Getting Help On Usenet - And Believing What You're Told

Usenet, and other online forums, will always be the best place on the Internet for free help. The true geeks hang out in the forums there, because Usenet (or its predecessors, the dialup bulletin boards) has been around before the Web, when a forum was a computer with one or more modems, and posting to a forum meant dialing up to that computer. If you have a Usenet Reader, don't just use web based forums, and you've been around for a while, you may know what I mean.

The best - and the worst - thing about Usenet is the anonymity. You can be who ever you wish to be, and nobody can tell the difference. Anonymity on Usenet is a blessing, and a curse. If you need advice, how do you know who to trust?

Common sense is a good way to start.

  • Look for a forum where the posts contain serious, well stated questions, and serious, well stated answers.
  • Look for a forum where people seem to use first and last names, or first names anyway, and where people seem to recognise and respect each other.
  • Avoid forums where people post in "leet speak", or use mysterious names.
  • Avoid forums where half the posts consist of arguments, or flame wars.

Here, Google is your friend. Google has all Usenet forums, archived for some time previous. When you find a forum where you feel comfortable, and find persons who seem to be useful, spend some time reading older posts.

Peer review is a benefit of Usenet. The helpers in a forum where serious help is provided will not tolerate bad technical advice. Anybody speaking from lack of knowledge will be quickly corrected. Look for helpers who provide careful, well stated advice, and who don't get corrected a lot. Or look for helpers who make mistakes, accept and acknowlege their mistakes, and fix their mistakes. Remember that many helpers are learning too.

Remember, anybody can post on Usenet, and can use any name that they like. Be careful when you accept advice - if you find what looks like good advice, spend some time reading previous posts by that advisor, and make sure the content and style of all articles is consistent. Make sure that the advice you're accepting is from someone who has been providing advice for a while, and not by an imposter or imitator - in serious help forums, anybody giving bogus or misleading advice won't be tolerated for long.
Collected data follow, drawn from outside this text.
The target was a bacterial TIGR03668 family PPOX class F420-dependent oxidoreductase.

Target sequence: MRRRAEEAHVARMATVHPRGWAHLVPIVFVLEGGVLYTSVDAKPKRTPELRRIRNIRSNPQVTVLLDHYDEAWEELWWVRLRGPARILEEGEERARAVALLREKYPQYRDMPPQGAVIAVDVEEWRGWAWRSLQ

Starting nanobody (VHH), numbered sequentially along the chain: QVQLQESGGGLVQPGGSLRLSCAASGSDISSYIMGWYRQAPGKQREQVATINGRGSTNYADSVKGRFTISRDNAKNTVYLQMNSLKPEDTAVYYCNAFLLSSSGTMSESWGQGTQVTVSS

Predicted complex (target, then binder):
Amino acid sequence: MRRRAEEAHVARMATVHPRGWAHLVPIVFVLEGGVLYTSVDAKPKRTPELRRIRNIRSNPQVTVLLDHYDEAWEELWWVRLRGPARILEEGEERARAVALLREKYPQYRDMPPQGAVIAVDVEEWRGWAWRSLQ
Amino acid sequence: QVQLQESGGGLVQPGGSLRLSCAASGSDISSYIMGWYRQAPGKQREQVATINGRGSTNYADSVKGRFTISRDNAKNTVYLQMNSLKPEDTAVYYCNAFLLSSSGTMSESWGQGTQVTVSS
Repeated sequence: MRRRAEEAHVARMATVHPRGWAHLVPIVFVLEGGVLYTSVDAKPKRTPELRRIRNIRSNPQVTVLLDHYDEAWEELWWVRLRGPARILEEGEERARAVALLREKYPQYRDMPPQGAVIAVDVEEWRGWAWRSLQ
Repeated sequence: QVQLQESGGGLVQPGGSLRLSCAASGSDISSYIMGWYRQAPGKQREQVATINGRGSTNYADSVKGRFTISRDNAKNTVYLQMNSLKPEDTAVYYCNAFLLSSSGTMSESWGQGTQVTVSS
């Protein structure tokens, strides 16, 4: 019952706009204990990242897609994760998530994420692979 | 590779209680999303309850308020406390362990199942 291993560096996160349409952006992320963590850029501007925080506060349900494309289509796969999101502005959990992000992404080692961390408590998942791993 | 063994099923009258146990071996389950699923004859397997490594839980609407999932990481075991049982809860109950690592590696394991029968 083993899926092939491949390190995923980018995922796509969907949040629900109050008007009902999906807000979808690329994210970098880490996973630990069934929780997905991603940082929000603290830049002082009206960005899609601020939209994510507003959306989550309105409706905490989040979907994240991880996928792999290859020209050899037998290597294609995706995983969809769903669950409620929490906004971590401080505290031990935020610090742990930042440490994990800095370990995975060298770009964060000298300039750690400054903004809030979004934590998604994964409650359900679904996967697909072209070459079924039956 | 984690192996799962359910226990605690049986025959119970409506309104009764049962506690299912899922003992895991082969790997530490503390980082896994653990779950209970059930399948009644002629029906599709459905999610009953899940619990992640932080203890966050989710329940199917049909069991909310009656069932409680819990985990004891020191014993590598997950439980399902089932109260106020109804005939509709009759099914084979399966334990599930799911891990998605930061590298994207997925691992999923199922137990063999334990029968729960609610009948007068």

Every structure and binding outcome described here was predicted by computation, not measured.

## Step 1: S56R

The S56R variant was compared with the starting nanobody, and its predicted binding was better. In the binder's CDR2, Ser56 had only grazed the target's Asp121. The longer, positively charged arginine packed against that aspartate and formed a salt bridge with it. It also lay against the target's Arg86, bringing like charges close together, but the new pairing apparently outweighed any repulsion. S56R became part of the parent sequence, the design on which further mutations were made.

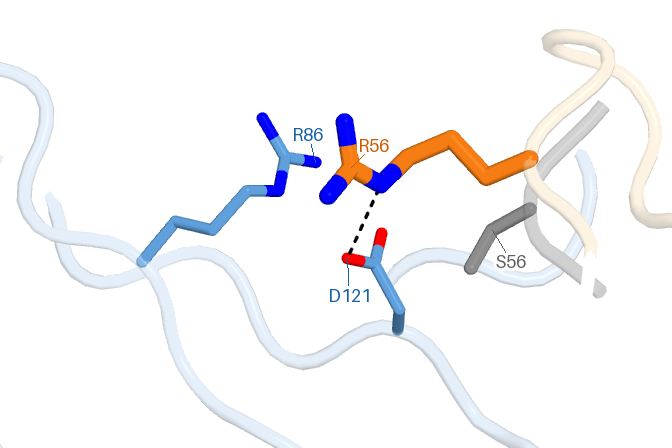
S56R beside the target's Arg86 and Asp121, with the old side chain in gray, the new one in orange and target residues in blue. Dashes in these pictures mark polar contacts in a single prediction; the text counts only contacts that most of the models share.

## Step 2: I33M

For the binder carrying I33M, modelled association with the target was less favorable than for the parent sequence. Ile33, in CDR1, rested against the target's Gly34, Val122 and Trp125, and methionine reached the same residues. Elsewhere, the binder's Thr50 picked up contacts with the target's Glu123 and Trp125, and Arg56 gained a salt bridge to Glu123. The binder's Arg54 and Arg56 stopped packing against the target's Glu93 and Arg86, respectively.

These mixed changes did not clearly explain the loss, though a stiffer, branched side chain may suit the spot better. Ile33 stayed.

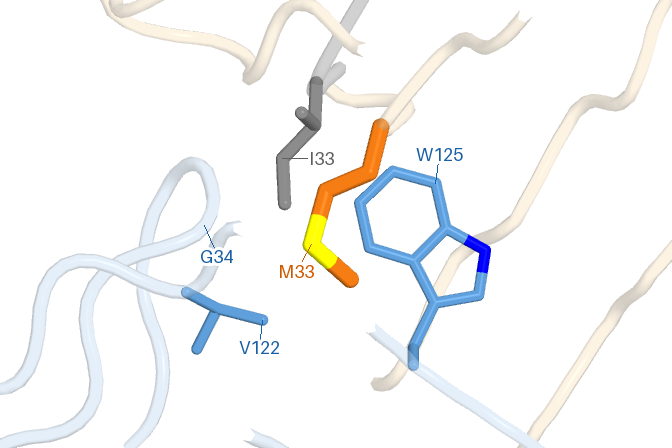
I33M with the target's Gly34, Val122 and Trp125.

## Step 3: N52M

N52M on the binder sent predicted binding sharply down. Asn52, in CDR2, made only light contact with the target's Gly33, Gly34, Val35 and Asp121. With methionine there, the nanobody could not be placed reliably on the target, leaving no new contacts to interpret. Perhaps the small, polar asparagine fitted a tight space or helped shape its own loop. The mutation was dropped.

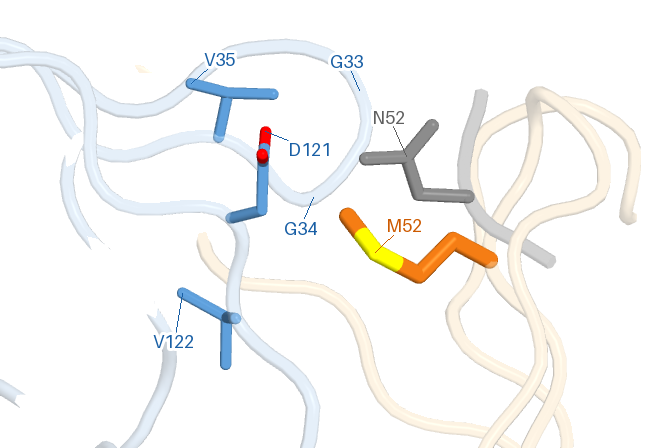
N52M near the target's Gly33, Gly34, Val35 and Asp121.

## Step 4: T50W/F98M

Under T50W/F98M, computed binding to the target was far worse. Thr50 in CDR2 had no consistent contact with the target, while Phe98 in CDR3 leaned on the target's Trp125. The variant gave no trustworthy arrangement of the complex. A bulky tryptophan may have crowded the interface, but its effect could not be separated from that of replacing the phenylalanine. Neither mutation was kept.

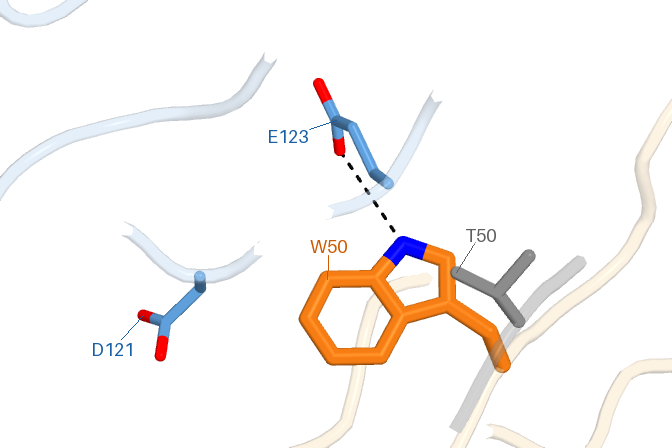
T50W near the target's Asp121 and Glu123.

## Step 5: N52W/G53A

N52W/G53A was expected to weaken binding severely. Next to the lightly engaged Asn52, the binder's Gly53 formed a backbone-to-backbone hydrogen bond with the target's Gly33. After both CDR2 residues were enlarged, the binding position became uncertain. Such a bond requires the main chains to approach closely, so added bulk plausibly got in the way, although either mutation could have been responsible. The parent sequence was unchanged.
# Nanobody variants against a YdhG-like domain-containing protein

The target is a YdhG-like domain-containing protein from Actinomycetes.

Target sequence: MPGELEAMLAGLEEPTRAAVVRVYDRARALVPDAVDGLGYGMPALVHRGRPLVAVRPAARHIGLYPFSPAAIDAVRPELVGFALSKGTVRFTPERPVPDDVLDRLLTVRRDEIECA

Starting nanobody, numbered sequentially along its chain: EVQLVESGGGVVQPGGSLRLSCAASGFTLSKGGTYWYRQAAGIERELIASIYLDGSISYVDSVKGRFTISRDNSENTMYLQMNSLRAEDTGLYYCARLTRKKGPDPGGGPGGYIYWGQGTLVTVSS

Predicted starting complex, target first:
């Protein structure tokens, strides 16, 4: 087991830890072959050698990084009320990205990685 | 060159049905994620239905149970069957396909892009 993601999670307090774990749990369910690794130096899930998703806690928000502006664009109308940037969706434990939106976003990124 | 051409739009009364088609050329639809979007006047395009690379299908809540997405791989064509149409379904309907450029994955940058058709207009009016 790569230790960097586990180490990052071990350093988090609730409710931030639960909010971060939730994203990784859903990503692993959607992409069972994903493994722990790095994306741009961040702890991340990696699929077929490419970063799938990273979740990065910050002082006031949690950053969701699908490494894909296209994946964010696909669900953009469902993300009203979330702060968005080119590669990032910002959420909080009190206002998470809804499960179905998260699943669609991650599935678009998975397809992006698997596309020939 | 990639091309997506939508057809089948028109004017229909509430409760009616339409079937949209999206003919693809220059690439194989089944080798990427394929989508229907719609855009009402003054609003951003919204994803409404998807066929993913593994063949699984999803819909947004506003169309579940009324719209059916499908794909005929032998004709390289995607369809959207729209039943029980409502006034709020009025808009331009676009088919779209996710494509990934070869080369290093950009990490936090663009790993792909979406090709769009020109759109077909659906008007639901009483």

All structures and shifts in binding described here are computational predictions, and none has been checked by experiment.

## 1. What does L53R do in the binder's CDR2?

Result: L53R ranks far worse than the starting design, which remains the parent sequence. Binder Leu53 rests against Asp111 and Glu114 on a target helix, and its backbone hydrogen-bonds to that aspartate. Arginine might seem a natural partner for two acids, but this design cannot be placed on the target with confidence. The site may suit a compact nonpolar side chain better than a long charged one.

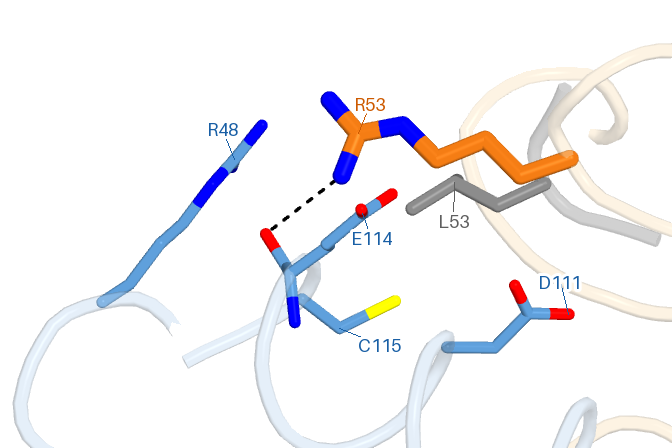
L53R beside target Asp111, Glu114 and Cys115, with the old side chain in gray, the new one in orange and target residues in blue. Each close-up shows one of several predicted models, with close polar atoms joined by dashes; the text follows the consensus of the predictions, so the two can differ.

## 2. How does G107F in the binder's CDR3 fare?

In short, don't be mislead by trolls.

And, when you ask for help, try and fit in. If you respect and trust the helpers, it's likely that they will respect and help you.

Help Us To Help You.

  • Trust us.
  • Provide relevant background information about your problem.
  • Don't edit or munge the diagnostic data requested. Since you don't know what the problem is (if you do, why are you looking for help?), you don't know what detail might be relevant to its diagnosis.